* [Assignment]:
Report every line in the listing that contains the string "binding".

* [The records]:
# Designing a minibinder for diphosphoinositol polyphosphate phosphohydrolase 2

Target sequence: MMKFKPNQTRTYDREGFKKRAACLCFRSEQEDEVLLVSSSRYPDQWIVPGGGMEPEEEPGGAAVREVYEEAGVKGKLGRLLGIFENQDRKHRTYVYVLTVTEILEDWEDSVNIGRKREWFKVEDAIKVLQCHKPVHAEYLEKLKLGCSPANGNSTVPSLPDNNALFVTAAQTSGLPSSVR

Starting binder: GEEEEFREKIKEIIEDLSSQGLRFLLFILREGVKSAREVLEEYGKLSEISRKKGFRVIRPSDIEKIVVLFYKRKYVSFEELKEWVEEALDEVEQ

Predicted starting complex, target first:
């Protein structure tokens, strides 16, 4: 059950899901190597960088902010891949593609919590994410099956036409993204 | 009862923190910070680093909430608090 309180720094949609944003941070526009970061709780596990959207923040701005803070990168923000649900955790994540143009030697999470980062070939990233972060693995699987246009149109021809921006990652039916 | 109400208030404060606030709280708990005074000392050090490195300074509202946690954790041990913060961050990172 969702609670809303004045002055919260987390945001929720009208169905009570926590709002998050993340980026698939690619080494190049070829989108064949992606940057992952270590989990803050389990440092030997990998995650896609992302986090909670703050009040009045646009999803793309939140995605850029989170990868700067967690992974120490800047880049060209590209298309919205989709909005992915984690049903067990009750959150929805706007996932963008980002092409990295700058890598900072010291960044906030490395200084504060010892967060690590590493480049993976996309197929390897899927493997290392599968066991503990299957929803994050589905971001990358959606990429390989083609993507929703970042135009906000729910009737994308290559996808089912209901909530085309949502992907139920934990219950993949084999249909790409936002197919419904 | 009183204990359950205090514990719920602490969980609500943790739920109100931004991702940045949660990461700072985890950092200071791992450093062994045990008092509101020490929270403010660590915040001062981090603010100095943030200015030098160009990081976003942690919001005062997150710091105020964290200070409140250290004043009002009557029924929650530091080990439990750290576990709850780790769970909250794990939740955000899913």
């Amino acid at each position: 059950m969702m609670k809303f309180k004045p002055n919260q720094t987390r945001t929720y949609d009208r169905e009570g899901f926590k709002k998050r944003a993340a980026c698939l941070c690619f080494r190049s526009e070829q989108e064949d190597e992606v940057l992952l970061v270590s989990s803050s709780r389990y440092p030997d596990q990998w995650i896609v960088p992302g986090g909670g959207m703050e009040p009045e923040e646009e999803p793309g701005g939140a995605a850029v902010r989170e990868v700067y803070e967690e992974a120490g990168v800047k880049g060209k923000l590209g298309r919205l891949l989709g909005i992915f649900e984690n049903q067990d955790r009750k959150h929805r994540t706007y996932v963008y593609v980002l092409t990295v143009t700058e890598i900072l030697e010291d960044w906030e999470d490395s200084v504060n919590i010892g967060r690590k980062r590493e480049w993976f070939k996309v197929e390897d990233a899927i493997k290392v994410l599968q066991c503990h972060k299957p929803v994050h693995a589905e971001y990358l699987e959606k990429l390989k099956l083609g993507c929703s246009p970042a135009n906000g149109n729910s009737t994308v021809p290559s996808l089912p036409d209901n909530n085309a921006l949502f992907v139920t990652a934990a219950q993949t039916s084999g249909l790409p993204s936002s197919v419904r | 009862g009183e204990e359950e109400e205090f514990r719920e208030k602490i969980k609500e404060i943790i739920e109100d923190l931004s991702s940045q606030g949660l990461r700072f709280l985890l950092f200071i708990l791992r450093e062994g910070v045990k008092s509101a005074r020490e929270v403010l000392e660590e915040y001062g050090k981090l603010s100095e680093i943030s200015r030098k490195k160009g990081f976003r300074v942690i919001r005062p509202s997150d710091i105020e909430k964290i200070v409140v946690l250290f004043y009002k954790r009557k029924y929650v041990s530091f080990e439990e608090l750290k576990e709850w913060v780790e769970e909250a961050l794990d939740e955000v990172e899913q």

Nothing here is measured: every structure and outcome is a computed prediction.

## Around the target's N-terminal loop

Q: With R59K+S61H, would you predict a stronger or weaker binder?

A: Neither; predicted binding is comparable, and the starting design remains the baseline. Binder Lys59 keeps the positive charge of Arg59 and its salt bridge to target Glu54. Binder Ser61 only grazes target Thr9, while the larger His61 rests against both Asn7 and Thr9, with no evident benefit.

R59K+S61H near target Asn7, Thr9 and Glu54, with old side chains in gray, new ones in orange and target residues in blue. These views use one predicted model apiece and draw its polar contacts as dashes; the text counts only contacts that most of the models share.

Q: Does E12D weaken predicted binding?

* [Result below]:
A: Neither; predicted binding is comparable, and the starting design remains the baseline. Binder Lys59 keeps the positive charge of Arg59 and its salt bridge to target Glu54. Binder Ser61 only grazes target Thr9, while the larger His61 rests against both Asn7 and Thr9, with no evident benefit.
Q: Does E12D weaken predicted binding?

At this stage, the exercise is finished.